Alarmed by the Centre's toying with the idea of imposing an additional tax on the sales of diesel-run cars and sports utility vehicles, auto makers are teeming with alternate suggestions that include a dual pricing policy for diesel, and a 1% increase in the price of diesel.
Top executives of auto companies including PM Telang of Tata Motors, Pawan Goenka of Mahindra & Mahindra, Shinzo Nankanishi of Maruti Suzuki and Arvind Saxena of Hyundai Motors India met senior finance ministry officials on Wednesday to lobby against the petroleum ministry's suggestion to tax diesel vehicles further.
"If you impose 5% additional tax on diesel cars, the government will garner merely Rs. 2,500 to Rs. 6,000 crore... a 1% increase in diesel price will yield Rs. 6,000 crore," Geonka told reporters.
Diesel utility vehicles account for 99% of M&M's sales.

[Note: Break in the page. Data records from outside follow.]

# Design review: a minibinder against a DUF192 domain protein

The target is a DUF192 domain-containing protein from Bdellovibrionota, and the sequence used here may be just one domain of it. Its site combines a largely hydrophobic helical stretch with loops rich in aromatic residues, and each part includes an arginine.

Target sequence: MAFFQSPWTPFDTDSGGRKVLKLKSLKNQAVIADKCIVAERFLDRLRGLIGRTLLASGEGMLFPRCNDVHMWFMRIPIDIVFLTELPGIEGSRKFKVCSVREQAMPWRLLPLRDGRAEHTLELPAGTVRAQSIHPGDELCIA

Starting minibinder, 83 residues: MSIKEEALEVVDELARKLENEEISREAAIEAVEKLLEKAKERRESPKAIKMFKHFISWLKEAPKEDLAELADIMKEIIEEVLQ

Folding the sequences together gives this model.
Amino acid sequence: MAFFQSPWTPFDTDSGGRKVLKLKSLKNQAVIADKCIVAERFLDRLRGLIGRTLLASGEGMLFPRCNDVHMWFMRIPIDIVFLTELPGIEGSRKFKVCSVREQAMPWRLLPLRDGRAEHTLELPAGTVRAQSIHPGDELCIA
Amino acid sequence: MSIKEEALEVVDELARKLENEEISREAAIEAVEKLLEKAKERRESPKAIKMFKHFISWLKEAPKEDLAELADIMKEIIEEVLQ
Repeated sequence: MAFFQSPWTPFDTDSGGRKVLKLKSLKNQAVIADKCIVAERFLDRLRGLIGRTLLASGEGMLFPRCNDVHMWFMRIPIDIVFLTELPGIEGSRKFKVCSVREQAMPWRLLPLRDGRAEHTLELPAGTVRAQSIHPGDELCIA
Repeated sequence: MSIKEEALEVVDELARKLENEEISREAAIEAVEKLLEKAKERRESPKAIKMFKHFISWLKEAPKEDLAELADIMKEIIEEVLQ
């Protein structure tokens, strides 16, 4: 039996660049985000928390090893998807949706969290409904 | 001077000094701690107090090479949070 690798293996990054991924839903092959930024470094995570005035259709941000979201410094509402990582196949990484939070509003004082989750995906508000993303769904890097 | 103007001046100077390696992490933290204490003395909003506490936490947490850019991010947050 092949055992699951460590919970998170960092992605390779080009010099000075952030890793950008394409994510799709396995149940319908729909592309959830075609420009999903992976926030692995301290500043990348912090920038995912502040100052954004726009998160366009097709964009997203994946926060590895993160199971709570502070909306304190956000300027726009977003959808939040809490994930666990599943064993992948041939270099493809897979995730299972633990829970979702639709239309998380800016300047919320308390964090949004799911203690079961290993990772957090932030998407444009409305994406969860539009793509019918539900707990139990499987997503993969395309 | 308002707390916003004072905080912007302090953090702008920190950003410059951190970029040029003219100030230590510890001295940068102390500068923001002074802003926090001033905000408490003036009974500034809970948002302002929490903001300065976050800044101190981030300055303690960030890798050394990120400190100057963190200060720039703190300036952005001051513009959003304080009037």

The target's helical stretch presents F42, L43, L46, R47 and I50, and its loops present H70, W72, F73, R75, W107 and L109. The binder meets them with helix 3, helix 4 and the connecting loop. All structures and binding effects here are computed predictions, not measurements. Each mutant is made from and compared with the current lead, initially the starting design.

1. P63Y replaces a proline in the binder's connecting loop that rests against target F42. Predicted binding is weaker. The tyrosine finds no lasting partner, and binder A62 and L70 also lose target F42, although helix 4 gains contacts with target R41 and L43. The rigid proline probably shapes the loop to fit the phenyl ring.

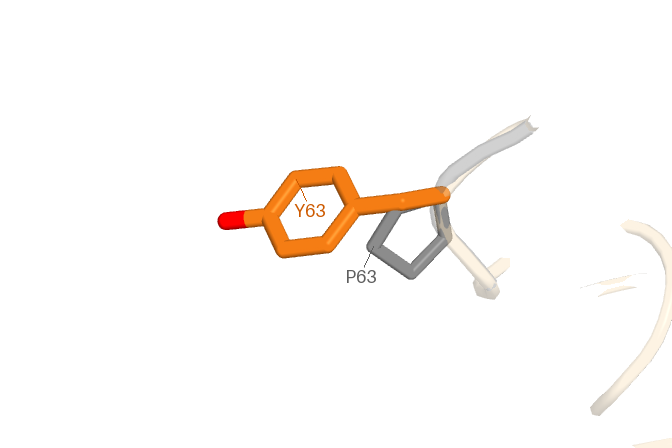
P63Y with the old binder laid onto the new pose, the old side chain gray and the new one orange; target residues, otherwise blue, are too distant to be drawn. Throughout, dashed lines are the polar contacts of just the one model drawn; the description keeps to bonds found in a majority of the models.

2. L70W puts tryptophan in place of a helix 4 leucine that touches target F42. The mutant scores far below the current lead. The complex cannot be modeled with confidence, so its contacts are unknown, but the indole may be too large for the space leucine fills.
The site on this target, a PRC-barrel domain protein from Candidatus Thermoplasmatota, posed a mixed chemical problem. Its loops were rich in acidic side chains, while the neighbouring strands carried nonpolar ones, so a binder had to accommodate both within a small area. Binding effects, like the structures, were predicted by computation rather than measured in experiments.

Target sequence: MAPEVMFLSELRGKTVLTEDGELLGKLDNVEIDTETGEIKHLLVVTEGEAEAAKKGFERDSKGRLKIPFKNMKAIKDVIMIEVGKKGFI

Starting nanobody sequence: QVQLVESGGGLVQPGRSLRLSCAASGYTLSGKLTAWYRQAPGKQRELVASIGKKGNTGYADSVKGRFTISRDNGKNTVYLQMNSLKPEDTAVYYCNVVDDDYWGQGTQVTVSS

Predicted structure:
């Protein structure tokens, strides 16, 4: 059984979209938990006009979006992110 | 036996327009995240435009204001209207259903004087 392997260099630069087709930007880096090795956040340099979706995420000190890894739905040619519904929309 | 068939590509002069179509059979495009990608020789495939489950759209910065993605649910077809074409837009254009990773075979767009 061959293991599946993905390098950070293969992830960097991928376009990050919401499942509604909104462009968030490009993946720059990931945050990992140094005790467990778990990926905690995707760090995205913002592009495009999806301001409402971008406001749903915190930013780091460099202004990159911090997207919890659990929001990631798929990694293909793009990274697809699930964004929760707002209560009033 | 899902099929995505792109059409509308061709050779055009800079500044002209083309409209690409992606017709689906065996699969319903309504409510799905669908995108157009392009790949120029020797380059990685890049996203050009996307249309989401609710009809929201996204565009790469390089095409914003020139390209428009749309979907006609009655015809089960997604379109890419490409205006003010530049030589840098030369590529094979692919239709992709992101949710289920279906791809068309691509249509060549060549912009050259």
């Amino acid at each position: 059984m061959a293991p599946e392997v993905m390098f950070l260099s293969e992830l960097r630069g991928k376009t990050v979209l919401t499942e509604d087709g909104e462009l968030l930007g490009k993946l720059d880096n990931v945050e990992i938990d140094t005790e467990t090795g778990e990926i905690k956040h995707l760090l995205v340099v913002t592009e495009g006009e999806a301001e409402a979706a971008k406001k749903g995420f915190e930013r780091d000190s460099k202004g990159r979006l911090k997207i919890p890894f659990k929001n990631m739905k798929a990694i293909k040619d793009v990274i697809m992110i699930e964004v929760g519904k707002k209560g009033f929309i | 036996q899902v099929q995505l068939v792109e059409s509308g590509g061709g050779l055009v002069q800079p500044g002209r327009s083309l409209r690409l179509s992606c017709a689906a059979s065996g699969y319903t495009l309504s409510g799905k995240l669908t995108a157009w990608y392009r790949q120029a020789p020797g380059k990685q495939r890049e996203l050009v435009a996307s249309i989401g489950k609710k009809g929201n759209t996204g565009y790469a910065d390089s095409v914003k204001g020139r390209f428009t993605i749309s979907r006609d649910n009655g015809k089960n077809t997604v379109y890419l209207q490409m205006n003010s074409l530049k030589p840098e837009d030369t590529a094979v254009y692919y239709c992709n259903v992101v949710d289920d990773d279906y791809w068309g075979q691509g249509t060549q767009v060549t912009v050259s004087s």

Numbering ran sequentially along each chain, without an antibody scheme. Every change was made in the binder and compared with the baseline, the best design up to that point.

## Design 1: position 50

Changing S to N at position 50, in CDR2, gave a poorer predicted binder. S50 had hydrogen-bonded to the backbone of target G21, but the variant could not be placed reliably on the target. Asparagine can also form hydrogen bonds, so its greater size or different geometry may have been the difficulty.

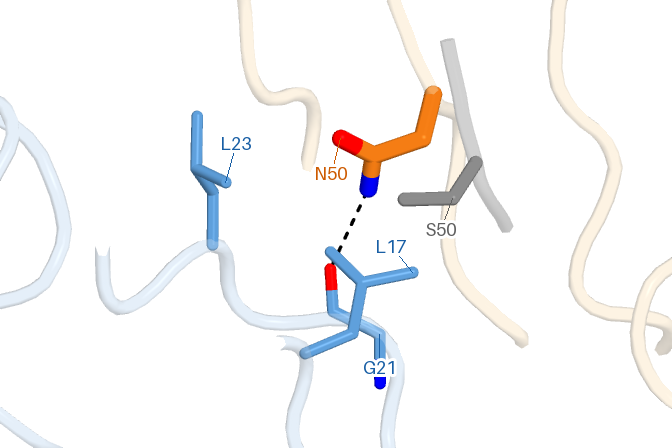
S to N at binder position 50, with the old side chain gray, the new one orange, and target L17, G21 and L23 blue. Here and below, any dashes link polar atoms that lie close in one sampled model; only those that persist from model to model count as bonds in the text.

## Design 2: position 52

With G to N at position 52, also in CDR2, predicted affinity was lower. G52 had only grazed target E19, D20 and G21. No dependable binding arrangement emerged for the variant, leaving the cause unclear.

"Additional duty on diesel cars will kill demand," he said.
Auto companies argue that diesel consumed by private vehicles is just 6.8% of total sales, which only 1.6% is consumed for personal use, the rest being used for commercial purpose (road transport industry).
Auto companies have big plans to capitalise on the demand for diesel vehicles and open new plants, which could well be put on hold if the finance ministry's recommendation is implemented as it will drive down vehicle demand.